■ **EXERCISE INSTRUCTIONS**:
Tally the lines in the listing below that contain the string "predicted", and state only the total.

[[ EXTRACTED MATERIAL open ]]

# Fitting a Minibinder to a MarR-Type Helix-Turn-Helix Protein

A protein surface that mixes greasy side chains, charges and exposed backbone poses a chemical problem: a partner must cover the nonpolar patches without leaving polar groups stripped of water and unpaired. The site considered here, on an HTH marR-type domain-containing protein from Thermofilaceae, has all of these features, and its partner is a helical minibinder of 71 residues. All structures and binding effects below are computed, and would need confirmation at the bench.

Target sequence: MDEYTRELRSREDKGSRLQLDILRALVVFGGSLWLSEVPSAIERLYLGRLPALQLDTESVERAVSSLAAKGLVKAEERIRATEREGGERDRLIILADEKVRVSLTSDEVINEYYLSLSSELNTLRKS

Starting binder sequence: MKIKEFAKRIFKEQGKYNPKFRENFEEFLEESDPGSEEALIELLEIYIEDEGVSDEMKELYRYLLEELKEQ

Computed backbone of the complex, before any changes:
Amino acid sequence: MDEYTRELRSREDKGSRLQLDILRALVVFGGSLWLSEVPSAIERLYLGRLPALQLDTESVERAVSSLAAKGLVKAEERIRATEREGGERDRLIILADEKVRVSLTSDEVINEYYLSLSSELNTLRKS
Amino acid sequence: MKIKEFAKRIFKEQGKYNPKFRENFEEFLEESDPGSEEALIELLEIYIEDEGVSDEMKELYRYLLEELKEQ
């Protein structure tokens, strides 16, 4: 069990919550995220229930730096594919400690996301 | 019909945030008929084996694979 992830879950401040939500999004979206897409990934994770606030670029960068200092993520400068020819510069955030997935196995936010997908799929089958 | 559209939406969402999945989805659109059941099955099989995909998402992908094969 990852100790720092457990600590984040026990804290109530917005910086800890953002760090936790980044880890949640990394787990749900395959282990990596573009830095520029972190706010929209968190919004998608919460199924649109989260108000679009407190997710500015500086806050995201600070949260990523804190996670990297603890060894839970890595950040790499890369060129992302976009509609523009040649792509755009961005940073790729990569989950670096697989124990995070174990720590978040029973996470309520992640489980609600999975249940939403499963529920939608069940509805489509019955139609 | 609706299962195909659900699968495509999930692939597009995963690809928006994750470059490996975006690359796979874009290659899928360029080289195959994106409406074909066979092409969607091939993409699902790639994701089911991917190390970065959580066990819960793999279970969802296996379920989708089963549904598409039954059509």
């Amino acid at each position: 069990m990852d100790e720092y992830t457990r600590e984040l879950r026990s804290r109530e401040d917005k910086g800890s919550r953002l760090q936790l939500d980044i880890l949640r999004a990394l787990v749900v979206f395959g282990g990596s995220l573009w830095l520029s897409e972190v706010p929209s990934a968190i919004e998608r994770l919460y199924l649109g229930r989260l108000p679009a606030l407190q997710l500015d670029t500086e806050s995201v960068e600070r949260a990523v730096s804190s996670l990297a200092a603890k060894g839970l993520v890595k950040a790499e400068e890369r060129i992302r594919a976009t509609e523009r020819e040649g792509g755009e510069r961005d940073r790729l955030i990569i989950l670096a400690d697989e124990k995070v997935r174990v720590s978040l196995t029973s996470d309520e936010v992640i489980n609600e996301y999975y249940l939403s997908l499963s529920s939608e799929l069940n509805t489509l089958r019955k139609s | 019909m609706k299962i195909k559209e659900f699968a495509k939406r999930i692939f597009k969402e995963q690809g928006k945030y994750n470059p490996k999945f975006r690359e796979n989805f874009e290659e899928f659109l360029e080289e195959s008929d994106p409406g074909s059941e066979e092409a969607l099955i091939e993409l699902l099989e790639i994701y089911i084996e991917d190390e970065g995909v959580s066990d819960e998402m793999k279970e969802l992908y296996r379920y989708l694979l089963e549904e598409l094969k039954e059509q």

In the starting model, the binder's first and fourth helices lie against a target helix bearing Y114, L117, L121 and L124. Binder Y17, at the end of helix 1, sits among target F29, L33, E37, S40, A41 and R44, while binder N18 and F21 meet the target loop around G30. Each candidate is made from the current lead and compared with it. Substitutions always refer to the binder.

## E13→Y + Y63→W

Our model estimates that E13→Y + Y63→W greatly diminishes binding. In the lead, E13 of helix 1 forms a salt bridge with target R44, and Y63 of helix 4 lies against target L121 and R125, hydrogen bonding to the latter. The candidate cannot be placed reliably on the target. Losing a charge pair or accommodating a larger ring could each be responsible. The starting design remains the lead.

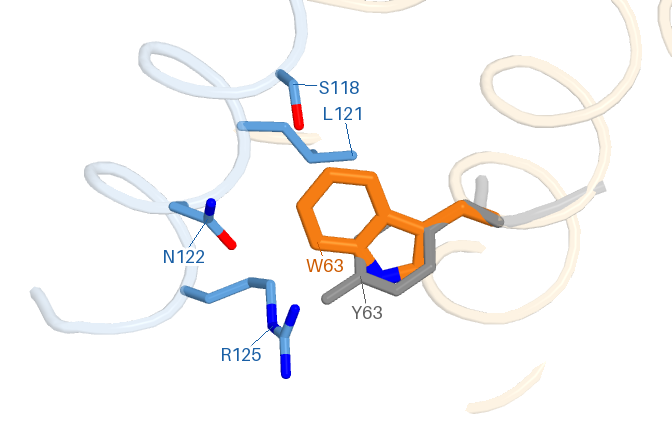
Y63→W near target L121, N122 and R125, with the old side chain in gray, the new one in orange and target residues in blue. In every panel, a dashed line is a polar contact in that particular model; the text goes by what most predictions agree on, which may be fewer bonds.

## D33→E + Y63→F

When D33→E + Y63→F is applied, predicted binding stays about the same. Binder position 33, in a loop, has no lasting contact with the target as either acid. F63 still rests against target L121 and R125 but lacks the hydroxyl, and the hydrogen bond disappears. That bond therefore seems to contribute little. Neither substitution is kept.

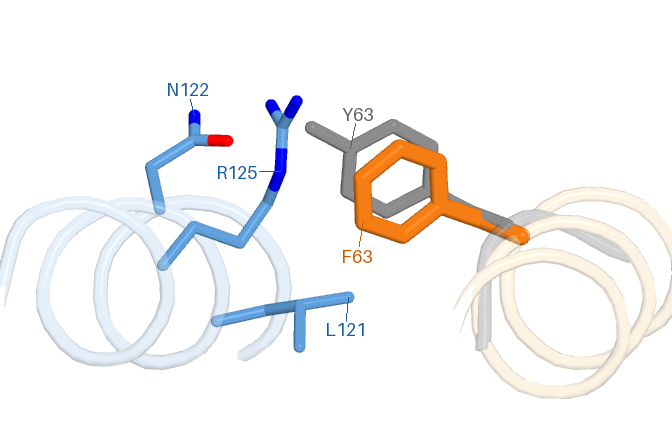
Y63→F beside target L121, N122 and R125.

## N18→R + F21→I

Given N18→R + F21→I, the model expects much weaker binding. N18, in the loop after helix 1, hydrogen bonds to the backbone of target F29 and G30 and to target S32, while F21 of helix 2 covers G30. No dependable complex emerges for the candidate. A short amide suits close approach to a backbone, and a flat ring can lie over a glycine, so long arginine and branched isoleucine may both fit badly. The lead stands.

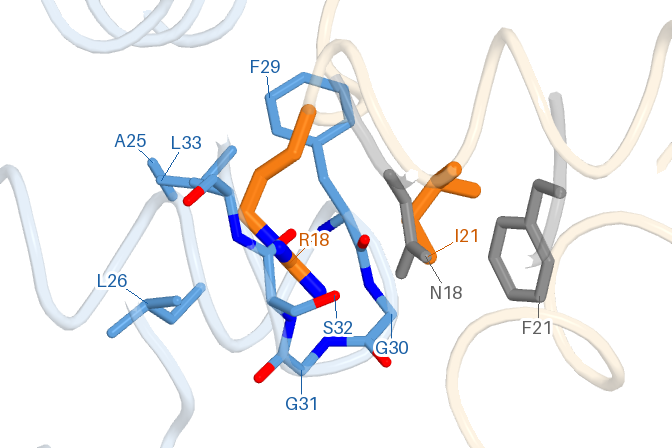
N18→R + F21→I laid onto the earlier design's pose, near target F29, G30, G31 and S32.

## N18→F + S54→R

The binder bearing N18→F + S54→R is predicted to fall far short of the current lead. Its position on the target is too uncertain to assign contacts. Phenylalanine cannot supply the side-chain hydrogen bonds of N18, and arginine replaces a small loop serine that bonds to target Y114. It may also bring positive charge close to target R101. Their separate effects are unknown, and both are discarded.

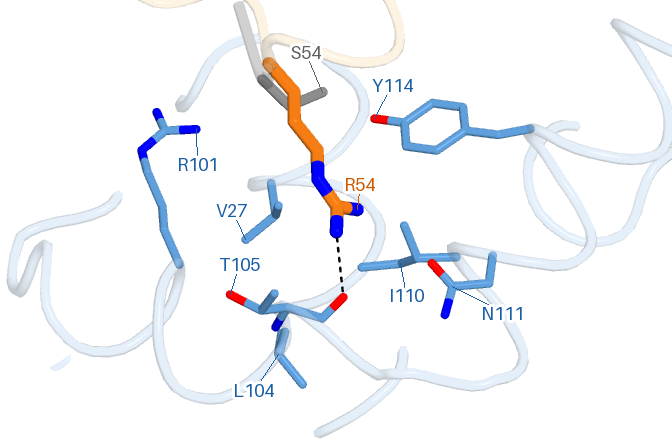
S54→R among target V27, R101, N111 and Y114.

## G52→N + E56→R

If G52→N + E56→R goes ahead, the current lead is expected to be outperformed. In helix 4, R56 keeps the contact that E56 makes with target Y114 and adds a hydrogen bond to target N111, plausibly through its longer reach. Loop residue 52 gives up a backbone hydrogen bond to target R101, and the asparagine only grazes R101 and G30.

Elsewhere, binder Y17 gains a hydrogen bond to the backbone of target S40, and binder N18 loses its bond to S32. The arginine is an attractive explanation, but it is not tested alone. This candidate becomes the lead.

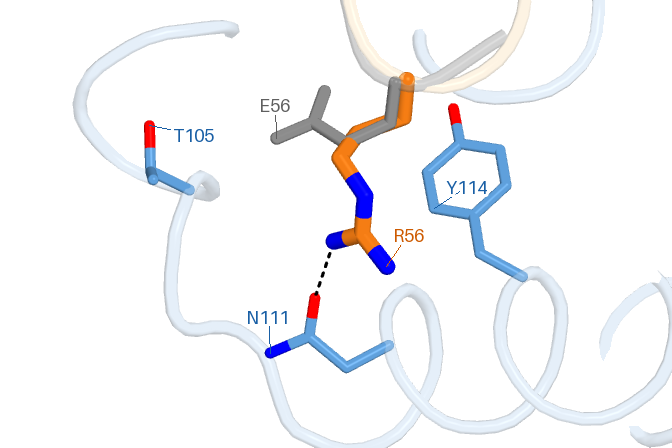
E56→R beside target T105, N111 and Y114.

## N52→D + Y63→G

[[ EXTRACTED MATERIAL closed ]]

■ **RESPONSE**:
2